One To Watch: Apache Samza, the continuous computation stream processing system
Theres a new project in the Apache Incubator, as LinkedIn pushes their stream processing framework to the open source foundation.
It’s no bad thing to see such a flurry of activity but keeping track on the latest data developments isn’t easy. There’s now another name to remember with a new proposal, Samza, appearing recently in the Apache Incubator.
Samza’s concept is simple enough. The stream processing system is designed to run continuous computation on infinite streams of data from publish-subscribe systems. The user writes a stream processing task and executes it as a Samza job.
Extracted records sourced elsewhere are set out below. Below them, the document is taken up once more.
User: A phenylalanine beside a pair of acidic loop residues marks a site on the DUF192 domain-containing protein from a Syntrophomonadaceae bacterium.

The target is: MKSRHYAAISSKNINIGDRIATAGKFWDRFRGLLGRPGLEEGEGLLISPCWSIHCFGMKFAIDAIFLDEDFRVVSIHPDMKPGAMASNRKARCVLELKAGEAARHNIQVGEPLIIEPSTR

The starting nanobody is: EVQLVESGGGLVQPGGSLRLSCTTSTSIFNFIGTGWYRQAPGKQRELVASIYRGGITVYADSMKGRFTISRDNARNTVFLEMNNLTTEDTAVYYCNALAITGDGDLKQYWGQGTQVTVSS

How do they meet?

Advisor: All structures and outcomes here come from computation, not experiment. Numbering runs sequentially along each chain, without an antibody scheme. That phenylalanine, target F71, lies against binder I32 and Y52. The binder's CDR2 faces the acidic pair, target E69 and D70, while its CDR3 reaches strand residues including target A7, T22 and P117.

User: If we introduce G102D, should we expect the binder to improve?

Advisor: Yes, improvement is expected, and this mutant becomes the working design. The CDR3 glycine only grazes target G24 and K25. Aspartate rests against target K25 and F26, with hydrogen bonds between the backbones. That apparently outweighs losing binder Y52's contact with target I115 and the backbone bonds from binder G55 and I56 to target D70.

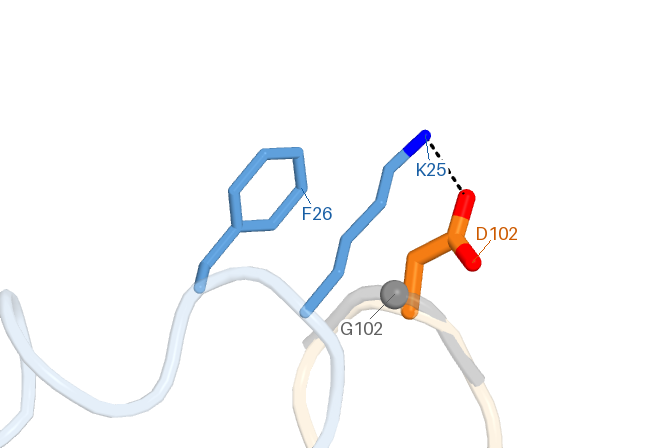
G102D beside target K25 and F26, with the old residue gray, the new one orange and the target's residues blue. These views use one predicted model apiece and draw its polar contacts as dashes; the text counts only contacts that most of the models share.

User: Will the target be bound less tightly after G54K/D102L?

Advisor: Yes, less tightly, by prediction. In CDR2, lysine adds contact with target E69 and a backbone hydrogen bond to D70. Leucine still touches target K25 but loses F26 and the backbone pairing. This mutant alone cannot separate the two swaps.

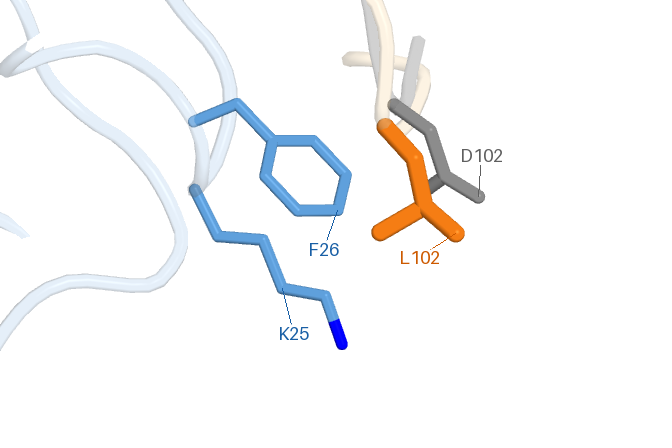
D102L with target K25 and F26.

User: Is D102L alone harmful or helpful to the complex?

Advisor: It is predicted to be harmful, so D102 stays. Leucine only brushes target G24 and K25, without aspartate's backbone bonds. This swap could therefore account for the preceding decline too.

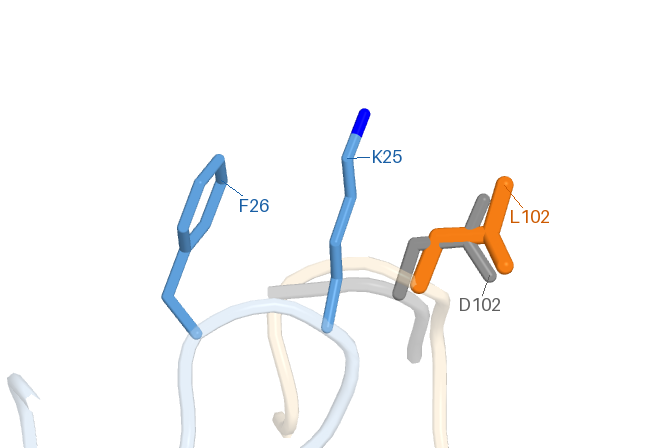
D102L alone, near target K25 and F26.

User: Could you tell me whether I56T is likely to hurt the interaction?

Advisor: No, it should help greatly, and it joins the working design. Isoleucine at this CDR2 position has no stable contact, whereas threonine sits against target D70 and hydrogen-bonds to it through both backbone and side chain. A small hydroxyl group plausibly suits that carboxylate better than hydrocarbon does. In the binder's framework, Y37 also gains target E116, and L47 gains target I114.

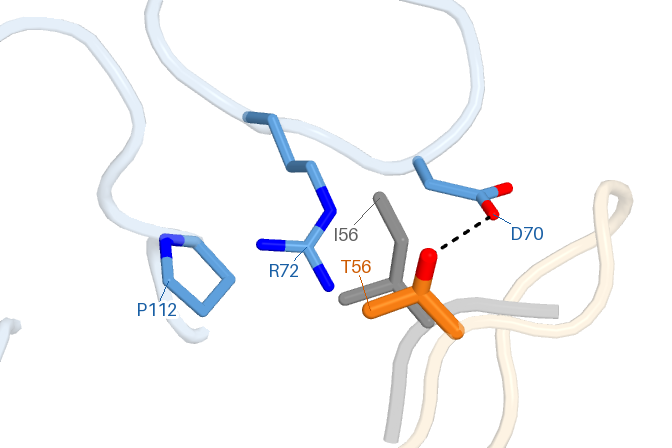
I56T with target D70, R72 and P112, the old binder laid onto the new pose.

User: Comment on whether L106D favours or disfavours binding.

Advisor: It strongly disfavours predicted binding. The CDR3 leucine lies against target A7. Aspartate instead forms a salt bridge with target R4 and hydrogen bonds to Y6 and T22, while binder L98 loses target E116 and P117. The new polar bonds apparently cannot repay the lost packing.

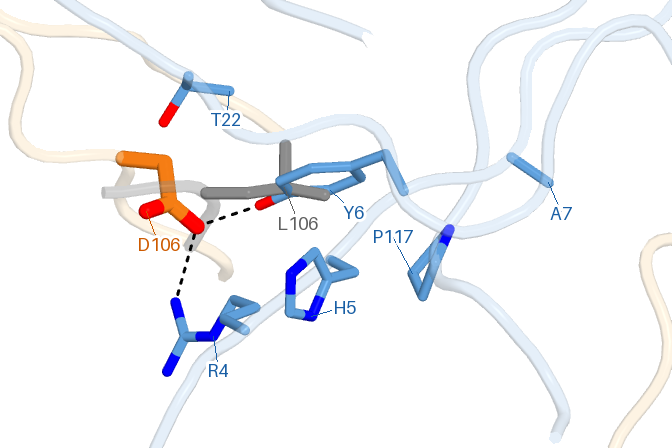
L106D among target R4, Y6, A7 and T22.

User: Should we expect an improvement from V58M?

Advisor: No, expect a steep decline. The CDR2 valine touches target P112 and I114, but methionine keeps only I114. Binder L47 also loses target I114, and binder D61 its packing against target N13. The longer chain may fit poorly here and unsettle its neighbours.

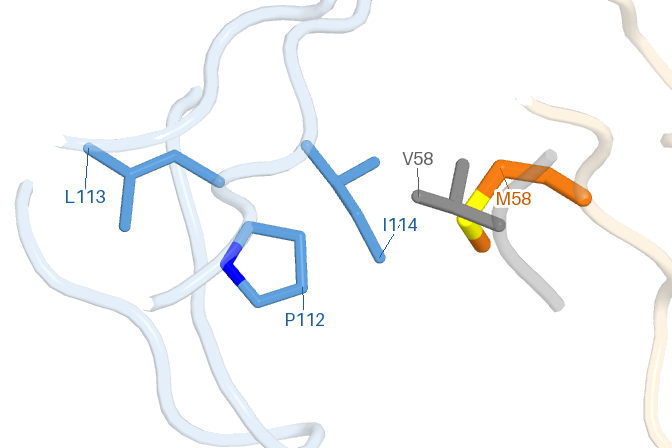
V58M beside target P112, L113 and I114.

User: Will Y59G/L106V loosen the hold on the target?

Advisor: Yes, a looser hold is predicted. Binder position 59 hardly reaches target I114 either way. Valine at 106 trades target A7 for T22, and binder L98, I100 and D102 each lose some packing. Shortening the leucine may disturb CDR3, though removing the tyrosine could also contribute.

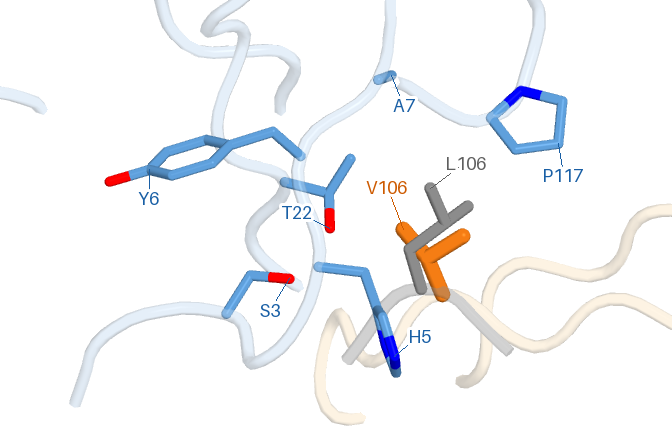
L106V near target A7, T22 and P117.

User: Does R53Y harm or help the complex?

Samza then acts as the operators, routing messages between the tasks and systems they are addressed to
Created within LinkedIn to “enable easier processing of streaming data on top of Apache Kafka”, the framework also uses Apache YARN, the resource manager set for Hadoop 2.0, to deploy tasks in a distributed clusters. The proposal also states YARN is used to “make decisions about stream processor locality, co-partition of streams and provide security.”
It’s hardly a surprise to see the social network’s development team plumb for Kafka, the distributed publish-subscribe system they created, nor is it to see them use Scala, being big fans of the functional JVM language.
The LinkedIn team have chosen to bring the project to Apache in hope that it “will be useful to many organizations facing a similar need” to theirs, but also say that because of Samza’s design, new use cases will emerge.
“The ASF is the natural choice to host the Samza project as its goal of encouraging community-driven open-source projects fits with our vision for Samza,” the proposal reads. With many other data projects residing at Apache, the team expect Samza to integrate with Zookeeper, YARN, HDFS and log4j in time.
Despite being created just 18 months ago, Samza’s committers say the framework has seen fast adoption. At the same time they recognise the real challenge is to foster a diverse enough community behind it, with LinkedIn currently being the only internal user. Fortunately, the four initial committers all hold varying degrees of open source experience.With LinkedIn’s engineering pedigree held in great regard, the project should fly once it gets out of the Apache Incubator.